Lack of manpower, supply chain disruptions: Manufacturing body calls for innovation to stay competitive
The Israel-Hamas war and the Red Sea crisis have caused import costs to rise by about 20 per cent, in turn leading to higher production costs for manufacturers.

Workers assembling boxes of Gryphon Tea, a Singapore gourmet tea brand.
This audio is generated by an AI tool.
SINGAPORE: Amid a manpower crunch and global crises that have disrupted supply chains, the Singapore Manufacturing Federation (SMF) has called on the sector to innovate or risk falling short of its 10-year growth target.
The decade-long plan to grow Singapore’s manufacturing sector by 50 per cent, as well as maintain its share of about 20 per cent of gross domestic product (GDP), was announced in January 2021.
At the time, the sector – Singapore’s largest industry – contributed about 21 per cent, or around S$106 billion (US$78.7 billion), of the total GDP. It hired 450,000 workers, or around 12 per cent of the workforce.
The sector has since grown by 17 per cent to about S$125 billion, or 18.6 per cent of the total GDP, in 2023.
However, firms told CNA that despite their best efforts to keep up with the latest trends and technology, external factors and a lack of manpower have made it tougher for them to stay competitive globally.
The Israel-Hamas war as well as the Red Sea crisis, which have been going on for six months, have caused import costs to rise by about 20 per cent. This has in turn led to higher production costs.
DELAY IN SHIPMENT
Homegrown gourmet tea brand Gryphon Tea pumped in S$250,000 to upgrade its packaging process and cater to an eco-friendlier population.
It now uses recyclable paper and plastics to make its tea bags, which can biodegrade in a shorter period of time compared to conventional plastics. Â It also uses compostable tea bags, which are plant-based and more environmentally friendly.
The company also installed solar panels to use more renewable energy and save costs in the long run.
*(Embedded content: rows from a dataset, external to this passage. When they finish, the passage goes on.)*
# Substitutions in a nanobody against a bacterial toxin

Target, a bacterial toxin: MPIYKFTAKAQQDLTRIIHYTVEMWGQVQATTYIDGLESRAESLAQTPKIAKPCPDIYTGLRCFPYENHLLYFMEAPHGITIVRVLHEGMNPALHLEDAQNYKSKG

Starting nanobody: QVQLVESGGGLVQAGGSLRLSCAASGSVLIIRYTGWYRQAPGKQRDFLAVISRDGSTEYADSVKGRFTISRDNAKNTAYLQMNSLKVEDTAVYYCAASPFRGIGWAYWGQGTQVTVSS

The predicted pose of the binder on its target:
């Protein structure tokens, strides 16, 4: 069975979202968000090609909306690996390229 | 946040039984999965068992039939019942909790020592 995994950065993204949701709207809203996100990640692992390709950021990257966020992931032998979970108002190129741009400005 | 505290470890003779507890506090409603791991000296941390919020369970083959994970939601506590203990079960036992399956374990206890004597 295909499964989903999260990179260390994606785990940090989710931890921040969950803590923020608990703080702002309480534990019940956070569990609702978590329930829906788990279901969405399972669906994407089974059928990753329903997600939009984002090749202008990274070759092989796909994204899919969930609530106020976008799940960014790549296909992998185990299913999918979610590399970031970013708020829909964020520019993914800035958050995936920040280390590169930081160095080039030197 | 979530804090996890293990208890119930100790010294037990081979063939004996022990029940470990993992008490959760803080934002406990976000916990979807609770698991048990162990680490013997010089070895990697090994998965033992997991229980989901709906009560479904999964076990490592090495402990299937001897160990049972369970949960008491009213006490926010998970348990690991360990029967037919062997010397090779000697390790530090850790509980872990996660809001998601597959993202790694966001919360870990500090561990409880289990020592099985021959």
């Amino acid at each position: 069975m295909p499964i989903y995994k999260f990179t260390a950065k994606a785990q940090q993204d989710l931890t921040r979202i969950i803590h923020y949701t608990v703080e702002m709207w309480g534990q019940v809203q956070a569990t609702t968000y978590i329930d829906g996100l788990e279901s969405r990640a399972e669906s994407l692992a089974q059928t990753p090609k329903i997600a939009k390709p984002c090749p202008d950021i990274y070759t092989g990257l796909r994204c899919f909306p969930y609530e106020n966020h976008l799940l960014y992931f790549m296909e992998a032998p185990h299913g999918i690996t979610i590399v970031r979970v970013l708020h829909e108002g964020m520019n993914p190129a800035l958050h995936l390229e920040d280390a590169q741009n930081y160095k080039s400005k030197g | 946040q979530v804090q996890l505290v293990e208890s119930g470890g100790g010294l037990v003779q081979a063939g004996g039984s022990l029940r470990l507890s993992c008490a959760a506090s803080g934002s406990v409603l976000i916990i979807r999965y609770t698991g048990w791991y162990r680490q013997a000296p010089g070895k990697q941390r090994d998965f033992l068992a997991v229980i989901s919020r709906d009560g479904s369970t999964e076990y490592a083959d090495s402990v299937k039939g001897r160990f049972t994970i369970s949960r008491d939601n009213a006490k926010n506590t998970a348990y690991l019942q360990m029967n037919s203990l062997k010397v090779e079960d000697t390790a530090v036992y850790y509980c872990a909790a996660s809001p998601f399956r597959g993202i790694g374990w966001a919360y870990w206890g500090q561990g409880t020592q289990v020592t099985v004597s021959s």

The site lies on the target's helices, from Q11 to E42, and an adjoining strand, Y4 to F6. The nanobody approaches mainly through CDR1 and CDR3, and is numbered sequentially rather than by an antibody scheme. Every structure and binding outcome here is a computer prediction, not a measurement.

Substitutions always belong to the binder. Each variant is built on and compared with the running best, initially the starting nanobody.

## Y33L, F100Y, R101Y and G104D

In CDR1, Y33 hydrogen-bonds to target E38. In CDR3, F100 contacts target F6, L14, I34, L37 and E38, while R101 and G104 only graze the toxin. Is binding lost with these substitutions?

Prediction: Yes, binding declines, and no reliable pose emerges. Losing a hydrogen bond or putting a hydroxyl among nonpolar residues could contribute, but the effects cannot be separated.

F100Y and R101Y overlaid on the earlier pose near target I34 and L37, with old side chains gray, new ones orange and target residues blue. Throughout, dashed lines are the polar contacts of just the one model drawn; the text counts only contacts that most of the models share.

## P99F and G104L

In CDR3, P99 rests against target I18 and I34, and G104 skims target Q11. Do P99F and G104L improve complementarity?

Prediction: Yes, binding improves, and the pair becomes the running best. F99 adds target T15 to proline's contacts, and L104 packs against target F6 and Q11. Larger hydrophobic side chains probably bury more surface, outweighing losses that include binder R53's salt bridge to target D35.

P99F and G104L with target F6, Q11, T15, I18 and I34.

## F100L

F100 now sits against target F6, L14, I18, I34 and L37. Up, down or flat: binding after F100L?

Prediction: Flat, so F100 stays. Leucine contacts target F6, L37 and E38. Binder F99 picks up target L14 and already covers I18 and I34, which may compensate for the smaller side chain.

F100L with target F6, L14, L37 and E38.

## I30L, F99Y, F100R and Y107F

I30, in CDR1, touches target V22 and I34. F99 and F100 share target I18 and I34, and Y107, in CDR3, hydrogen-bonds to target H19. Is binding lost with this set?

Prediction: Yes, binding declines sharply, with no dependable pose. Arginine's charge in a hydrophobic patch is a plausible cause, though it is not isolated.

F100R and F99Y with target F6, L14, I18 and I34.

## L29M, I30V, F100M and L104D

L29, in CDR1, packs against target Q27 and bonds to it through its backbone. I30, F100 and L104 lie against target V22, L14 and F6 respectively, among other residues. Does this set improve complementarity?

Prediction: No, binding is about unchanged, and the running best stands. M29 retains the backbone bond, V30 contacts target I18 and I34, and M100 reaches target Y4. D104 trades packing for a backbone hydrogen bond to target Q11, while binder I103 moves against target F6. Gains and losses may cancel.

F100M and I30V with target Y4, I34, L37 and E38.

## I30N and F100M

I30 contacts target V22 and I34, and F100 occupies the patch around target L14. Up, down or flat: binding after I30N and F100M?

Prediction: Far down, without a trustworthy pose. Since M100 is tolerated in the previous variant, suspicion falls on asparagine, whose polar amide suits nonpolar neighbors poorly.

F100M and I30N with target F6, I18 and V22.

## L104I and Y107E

It has invested in automation, including robotics, in its production line, saving an average of 30 per cent in manpower costs that it can plough back into retraining workers.
However, the brand’s founder and executive director, Mr Lim Tian Wee, said a typical shipment coming from Europe now takes two months – up from the typical one month.
“I think with the Red Sea crisis and what’s happening in the Middle East, Singapore companies are having to deal with a much more complex supply chain,” he added.
“(Shipment delay) is a big problem for companies like us who are buying raw materials that are plant-based, so we are trying to solve this problem as best as we can. But we understand that this situation may last much longer than we would like it to.”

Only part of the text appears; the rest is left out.